Amed Aroche Hernandez
Master's student, Urban Studies
amed.aochehernandez@inrs.ca
In my thesis I explore how the presence of the internet in Cuba since 2016 has led to significant changes in the practice of political dissent between 2018 and 2021 by Havana-based artists who oppose the government. My research aims to understand the new logics of political action of these artists and the territorialization of their action. To do so, I draw on theories relating to logics of political action, artistic thought as political capital and digital urban articulation.
Vicky Tremblay
Master's student, Knowledge Mobilization and Transfer
vicky.tremblay@inrs.ca
My project focuses on the recognition and support of Indigenous artists and cultures in rural and urban (off-reserve) Quebec. I combine the mobilization and transfer of knowledge with my artistic and cultural media practices to reflect on cultural development and create collective, educational, participatory and inclusive works.
Caroline Flory-Célini
PhD candidate, Urban Studies
caroline.flory-celini@inrs.ca
Afro-descendants are often portrayed in spaces of death and dying. Yet many of them are developing life-giving initiatives such as community gardens and other forms of urban agriculture. That's one of the aims of this research, these urban agricultural spaces developed by both historic and newly-arrived communities, both English-speaking and French-speaking.
Laurie Hétu
Master's student, Urban Studies
laurie.hetu@inrs.ca
I'm interested in the everyday governance of food in Inuit Nunangat, particularly among Inuit women. My project aims to document women's discourses and practices, and to compare this governance with that promoted by institutions. Through interviews and talking circles, I use a gender perspective to shed light on the agency of Inuit women within food projects.
Alexandre Chanady
PhD candidate, Urban Studies
alexandre.chanady@inrs.ca
My doctoral research focuses on the patrimonialization of LGBTQ sites in Montreal, i.e. their valorization and protection. I am particularly interested in the processes and modalities that underlie the implementation of these initiatives, notably through semi-directed interviews conducted with actors (from the political, community and activist spheres in particular) involved in LGBTQ patrimonialization.
Hubert Demers-Campeau
Master's student, Population Studies
hubert.demers.campeau@inrs.ca
My research is taking place in Nunavik on the relationship between Inuit youth and their food system, in order that their experiences and aspirations may be considered in planning food policies.
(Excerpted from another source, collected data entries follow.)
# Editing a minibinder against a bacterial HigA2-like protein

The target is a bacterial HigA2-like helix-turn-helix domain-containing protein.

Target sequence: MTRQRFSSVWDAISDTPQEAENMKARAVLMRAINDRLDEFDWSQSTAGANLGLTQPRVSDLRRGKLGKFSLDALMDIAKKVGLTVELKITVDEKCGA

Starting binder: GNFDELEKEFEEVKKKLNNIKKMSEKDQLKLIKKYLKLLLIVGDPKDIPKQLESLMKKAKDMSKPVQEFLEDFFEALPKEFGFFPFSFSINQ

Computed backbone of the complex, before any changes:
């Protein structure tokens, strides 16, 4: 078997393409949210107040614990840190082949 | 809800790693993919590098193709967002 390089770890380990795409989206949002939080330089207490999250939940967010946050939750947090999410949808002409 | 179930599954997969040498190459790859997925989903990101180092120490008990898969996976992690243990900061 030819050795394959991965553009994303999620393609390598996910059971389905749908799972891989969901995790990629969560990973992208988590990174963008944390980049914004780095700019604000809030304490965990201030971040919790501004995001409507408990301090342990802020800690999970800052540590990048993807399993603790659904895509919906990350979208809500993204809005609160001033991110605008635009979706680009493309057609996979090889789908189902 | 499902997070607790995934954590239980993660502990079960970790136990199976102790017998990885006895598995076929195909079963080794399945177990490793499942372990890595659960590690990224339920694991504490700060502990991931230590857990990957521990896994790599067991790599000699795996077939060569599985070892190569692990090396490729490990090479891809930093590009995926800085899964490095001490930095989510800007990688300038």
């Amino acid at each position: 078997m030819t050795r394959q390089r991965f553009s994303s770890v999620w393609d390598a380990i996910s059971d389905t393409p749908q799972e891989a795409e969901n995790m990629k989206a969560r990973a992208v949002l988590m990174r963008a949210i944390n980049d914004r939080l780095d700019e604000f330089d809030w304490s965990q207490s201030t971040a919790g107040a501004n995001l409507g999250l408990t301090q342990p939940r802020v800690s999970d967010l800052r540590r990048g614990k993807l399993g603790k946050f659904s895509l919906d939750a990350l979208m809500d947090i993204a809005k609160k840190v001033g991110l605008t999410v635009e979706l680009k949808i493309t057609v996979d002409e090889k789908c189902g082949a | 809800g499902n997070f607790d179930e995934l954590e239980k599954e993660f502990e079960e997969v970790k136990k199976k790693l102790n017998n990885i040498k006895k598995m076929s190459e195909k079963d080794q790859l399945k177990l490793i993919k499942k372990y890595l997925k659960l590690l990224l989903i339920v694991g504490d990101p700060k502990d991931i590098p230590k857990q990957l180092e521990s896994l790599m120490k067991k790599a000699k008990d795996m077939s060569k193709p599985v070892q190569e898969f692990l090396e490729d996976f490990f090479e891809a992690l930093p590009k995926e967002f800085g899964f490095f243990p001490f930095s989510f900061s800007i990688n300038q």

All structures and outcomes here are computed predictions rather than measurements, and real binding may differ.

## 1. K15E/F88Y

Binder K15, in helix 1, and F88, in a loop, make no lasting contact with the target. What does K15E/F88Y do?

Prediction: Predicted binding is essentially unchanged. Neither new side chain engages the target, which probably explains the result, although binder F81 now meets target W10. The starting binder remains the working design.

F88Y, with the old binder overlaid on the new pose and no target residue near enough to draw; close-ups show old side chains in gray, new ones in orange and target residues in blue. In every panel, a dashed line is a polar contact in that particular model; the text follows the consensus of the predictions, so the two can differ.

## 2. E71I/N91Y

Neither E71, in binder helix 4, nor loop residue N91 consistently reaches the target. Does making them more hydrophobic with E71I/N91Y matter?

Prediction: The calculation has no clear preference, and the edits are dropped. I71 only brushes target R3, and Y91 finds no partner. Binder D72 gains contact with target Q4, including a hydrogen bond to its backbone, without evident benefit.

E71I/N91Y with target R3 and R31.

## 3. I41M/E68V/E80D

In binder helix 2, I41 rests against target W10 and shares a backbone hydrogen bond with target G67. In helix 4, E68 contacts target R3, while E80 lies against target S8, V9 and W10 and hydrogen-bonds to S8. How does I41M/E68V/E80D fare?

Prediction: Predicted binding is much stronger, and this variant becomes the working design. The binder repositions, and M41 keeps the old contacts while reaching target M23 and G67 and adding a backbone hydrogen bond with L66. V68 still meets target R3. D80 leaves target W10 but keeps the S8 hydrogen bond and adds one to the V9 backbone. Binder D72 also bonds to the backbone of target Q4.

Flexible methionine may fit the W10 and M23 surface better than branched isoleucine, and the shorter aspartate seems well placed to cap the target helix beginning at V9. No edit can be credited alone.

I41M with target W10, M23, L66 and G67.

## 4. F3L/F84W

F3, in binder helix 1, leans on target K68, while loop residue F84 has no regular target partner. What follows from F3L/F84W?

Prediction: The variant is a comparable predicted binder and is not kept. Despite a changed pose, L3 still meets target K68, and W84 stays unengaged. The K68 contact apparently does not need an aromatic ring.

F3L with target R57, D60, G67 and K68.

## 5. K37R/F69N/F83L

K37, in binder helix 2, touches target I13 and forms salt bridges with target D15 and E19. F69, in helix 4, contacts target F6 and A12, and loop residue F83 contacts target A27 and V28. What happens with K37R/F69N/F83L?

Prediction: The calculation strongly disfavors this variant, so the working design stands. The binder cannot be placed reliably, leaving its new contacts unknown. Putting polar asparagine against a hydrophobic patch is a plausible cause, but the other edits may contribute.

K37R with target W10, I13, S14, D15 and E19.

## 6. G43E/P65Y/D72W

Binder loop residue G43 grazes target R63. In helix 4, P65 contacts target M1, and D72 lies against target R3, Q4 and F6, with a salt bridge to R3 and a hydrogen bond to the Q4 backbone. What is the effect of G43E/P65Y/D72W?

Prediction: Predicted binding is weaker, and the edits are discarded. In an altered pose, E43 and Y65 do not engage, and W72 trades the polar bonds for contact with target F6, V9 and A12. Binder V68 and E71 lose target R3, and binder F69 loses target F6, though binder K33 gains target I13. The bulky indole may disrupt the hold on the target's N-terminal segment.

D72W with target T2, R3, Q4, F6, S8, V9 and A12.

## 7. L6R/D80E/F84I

Through a Photovoice approach, young people will be able to engage in a participatory and reflexive activity on their relationship to traditional and southern food.
Kelly Minh Quan Vu
C3V Lab Manager / Master's student, Urban Studies
kelly.vu@inrs.ca
My research interests focus on racialization in processes of urban transformation, with a particular interest in gentrification. My thesis examines the sociospatial practices of racialized youth in Parc-Extension, using the walking interview method to understand the impact of gentrification on these practices.
Lucie Cordier
Master's student, Population Studies
lucie.cordier@inrs.ca
My project focuses on the potential of community energy in Nunavik as a model for renewing relations between Inuit and non-Inuit in Quebec.